- Developers: Martin Wu, Jonathan Eisen et al.
- Stable release: 2.0 / 2013
- Written in: Perl
- Operating system: Linux
- Available in: English
- Type: Bioinformatics
- License: GNU General Public License
- Website: http://wolbachia.biology.virginia.edu/WuLab/Software.html
- Repository: github.com/martinwu/AMPHORA2 ;

= AMPHORA =

AMPHORA ("AutoMated Phylogenomic infeRence Application") is an open-source bioinformatics workflow. AMPHORA2 uses 31 bacterial and 104 archaeal phylogenetic marker genes for inferring phylogenetic information from metagenomic datasets.

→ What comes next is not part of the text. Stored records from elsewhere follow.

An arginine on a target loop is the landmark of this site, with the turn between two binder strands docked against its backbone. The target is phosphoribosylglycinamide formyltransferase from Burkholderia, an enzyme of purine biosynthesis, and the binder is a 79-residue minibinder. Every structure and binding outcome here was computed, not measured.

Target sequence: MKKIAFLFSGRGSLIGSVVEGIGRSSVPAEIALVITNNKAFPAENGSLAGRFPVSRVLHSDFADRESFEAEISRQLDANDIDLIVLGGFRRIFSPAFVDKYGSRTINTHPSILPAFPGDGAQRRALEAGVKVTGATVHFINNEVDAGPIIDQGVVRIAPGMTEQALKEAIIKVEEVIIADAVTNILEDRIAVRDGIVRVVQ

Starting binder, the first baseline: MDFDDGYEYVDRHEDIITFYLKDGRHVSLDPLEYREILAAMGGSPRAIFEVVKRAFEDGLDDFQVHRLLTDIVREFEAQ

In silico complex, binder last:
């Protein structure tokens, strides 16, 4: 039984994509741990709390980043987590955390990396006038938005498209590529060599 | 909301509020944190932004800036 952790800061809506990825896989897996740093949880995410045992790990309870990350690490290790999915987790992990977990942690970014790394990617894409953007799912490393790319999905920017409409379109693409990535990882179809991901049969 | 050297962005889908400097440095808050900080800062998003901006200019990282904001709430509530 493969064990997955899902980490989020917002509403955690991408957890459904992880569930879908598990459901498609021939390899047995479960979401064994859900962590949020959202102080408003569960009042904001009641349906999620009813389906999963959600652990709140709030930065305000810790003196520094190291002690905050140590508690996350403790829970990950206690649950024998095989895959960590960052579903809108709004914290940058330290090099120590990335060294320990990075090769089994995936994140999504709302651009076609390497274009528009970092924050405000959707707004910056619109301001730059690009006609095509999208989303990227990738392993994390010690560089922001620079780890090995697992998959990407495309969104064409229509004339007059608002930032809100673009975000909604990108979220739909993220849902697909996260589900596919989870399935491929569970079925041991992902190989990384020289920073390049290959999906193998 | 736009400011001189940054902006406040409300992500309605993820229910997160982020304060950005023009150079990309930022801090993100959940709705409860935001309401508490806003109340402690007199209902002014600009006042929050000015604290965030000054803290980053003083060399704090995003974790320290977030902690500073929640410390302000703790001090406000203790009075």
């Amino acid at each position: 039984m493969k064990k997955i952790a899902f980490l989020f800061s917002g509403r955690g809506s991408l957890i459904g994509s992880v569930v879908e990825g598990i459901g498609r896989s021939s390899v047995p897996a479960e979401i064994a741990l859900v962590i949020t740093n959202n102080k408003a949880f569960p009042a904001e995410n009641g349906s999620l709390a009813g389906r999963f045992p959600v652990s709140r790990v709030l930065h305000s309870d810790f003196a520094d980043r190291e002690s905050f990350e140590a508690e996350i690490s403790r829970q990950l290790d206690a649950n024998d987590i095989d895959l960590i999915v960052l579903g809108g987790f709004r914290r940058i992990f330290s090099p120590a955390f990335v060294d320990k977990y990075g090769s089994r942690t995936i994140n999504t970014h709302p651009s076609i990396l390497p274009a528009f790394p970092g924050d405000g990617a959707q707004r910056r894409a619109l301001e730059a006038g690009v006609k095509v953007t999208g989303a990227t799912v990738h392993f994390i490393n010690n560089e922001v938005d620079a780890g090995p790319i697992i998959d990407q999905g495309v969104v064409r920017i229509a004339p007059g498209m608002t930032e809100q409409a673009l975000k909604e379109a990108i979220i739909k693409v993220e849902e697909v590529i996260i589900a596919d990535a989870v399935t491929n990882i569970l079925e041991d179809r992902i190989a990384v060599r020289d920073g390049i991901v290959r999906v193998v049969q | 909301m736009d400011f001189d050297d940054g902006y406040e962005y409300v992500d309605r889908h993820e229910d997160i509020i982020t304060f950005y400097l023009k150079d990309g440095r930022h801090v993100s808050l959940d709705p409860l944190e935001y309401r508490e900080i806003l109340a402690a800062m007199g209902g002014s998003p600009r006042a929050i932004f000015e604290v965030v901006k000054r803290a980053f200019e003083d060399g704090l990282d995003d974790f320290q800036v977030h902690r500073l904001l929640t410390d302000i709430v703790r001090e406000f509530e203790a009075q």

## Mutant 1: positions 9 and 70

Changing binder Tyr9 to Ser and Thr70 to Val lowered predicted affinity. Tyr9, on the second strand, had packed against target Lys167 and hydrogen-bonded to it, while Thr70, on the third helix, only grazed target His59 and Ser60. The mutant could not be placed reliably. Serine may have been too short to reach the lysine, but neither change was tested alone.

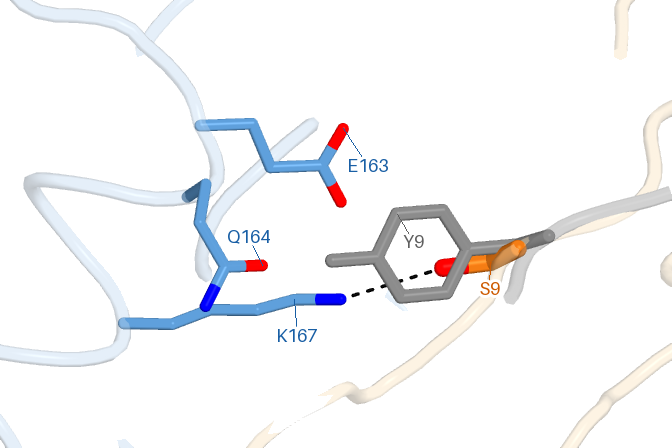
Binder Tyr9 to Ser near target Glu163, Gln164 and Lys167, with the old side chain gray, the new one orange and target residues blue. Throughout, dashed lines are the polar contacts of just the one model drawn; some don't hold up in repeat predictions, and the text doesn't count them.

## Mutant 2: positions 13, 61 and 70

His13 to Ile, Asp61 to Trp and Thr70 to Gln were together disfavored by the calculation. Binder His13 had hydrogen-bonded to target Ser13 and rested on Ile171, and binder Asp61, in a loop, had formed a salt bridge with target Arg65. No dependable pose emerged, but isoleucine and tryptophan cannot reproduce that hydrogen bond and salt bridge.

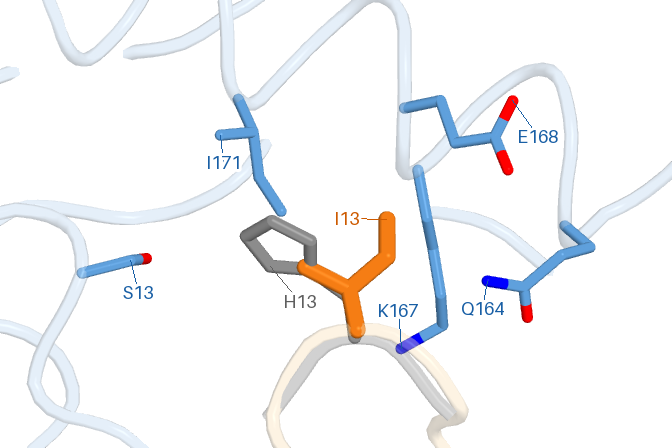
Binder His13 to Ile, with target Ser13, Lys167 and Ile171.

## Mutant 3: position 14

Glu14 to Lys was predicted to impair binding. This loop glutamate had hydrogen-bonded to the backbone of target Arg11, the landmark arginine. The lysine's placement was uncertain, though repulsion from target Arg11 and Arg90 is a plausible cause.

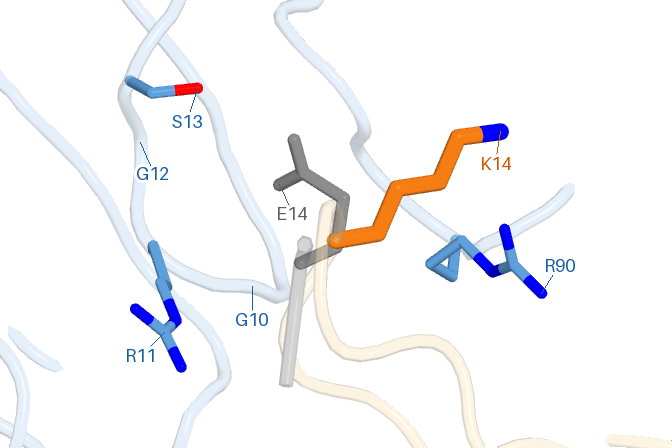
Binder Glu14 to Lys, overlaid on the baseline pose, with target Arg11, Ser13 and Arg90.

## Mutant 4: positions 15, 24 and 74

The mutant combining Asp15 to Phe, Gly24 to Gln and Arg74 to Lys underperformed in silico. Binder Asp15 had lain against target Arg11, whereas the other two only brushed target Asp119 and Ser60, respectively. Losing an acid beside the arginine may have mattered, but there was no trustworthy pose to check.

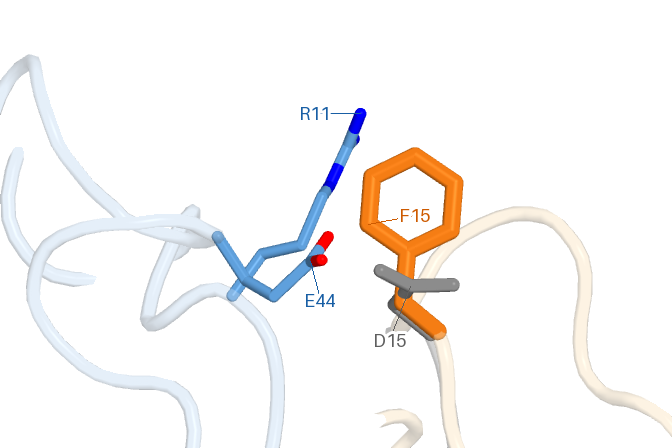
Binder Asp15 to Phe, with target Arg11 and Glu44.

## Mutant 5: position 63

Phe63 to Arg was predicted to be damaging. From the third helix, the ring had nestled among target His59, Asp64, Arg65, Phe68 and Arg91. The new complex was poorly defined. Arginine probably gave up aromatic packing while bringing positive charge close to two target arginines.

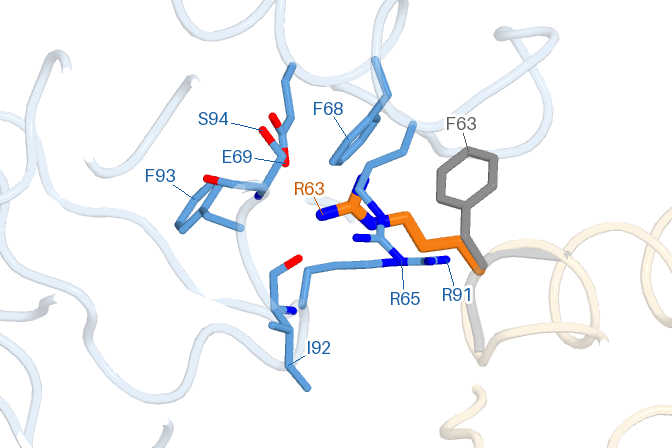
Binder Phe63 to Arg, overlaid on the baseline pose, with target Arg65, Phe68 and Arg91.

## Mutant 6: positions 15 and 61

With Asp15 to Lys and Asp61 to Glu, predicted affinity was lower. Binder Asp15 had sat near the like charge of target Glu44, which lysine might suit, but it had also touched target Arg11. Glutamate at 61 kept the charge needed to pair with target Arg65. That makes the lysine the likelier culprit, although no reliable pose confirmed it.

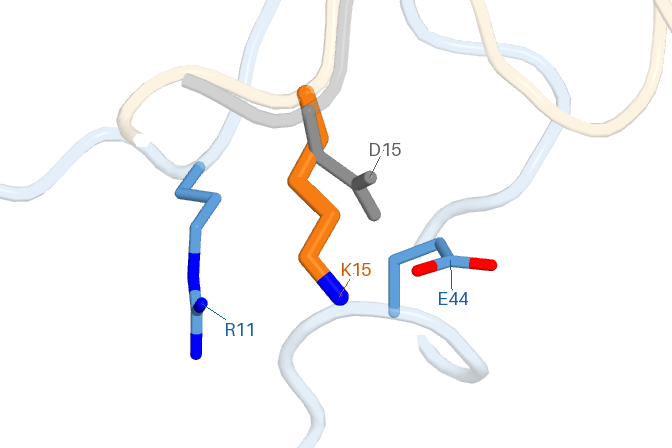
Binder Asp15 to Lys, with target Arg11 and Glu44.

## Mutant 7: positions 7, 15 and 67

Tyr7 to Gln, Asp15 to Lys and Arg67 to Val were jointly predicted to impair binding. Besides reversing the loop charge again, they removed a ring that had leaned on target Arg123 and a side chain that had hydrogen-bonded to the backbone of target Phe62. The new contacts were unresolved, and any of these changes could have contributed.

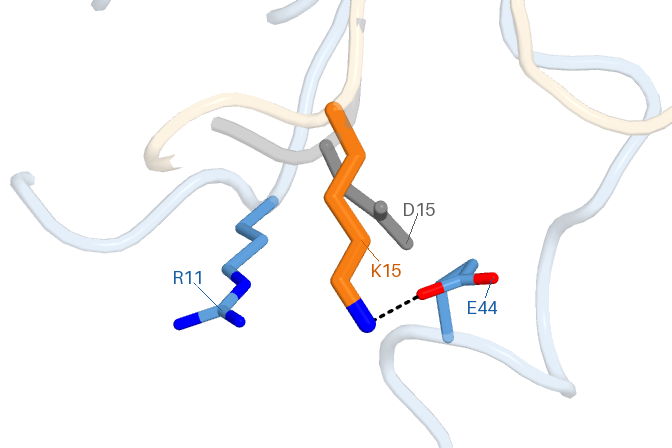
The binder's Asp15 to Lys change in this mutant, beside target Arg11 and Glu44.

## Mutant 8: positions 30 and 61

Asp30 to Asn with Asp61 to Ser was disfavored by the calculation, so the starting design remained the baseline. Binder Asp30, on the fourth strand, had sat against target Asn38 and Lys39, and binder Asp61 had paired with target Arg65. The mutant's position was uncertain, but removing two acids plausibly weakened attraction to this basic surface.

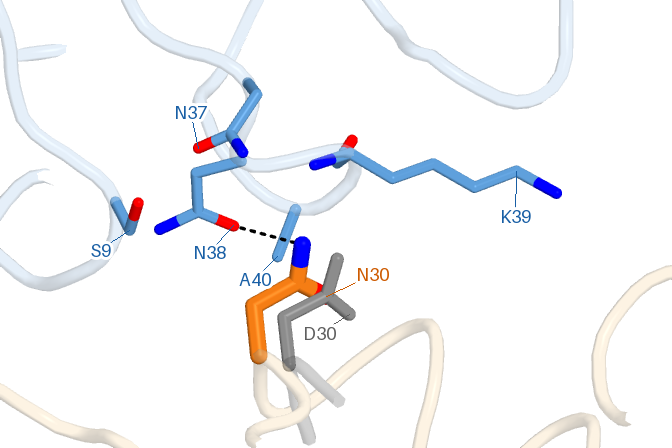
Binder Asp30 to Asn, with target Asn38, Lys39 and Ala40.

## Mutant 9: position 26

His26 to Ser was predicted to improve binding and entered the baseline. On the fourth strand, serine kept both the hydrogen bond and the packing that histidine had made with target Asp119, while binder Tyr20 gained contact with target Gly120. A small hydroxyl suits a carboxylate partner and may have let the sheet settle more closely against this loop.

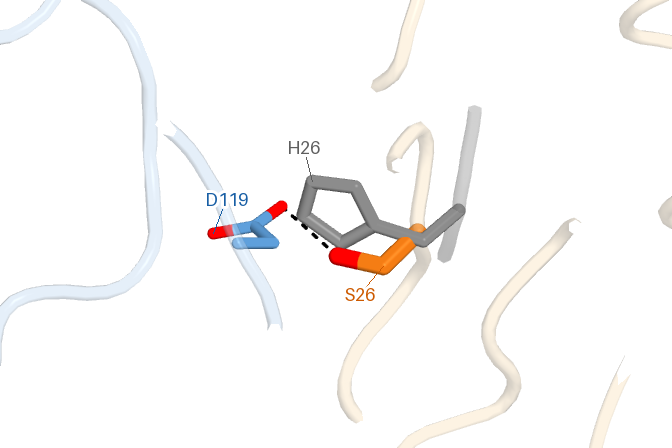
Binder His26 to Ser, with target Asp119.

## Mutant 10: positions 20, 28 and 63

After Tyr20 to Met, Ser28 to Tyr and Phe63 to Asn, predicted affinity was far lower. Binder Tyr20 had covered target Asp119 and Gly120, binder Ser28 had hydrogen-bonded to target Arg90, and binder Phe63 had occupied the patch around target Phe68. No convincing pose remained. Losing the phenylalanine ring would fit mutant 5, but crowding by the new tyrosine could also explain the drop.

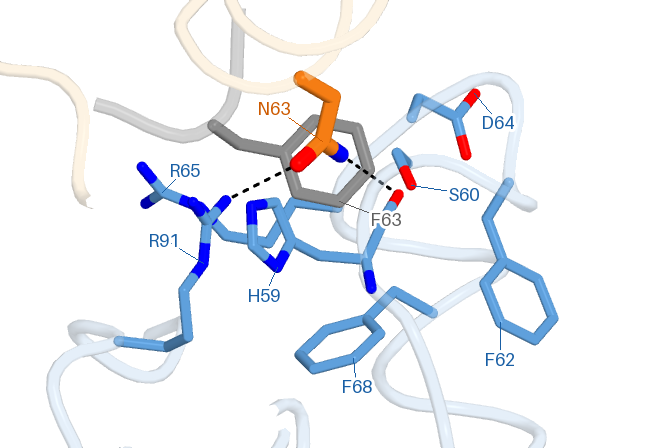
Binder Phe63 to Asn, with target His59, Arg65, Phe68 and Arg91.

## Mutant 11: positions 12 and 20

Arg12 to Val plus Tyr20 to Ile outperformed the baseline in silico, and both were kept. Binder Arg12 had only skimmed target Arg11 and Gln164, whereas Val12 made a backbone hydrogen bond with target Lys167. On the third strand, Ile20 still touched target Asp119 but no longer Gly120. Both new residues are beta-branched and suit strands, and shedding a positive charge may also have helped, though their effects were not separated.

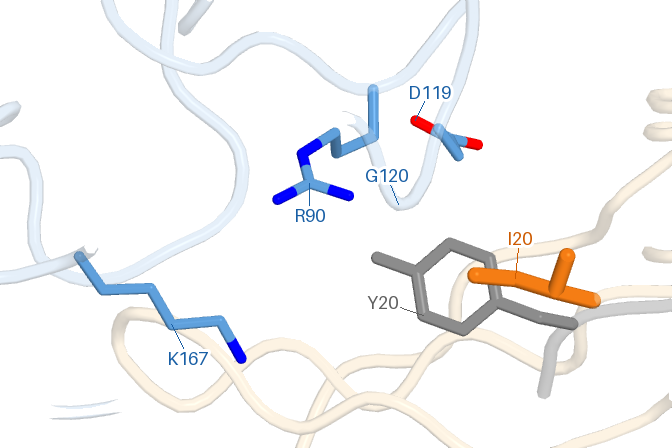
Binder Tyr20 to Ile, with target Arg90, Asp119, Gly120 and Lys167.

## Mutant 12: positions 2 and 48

Most of the marker genes are single copy genes, therefore AMPHORA2 is suitable for inferring the accurate taxonomic composition of bacterial and archaeal communities from metagenomic shotgun sequencing data.

First AMPHORA was used for re-analysis of the Sargasso Sea metagenomic data in 2008, but recently there are more and more metagenomic datasets in the Sequence Read Archive waiting for analysis with AMPHORA2.

==AmphoraNet==
AmphoraNet
 is the web server implementation of the AMPHORA2 workflow developed by the PIT Bioinformatics Group. AmphoraNet uses the default options of AMPHORA2.

==AmphoraVizu==

AmphoraVizu
 is a web server developed by the PIT Bioinformatics Group which is capable to visualize outputs generated by the AMPHORA2 or its webserver implementation AmphoraNet.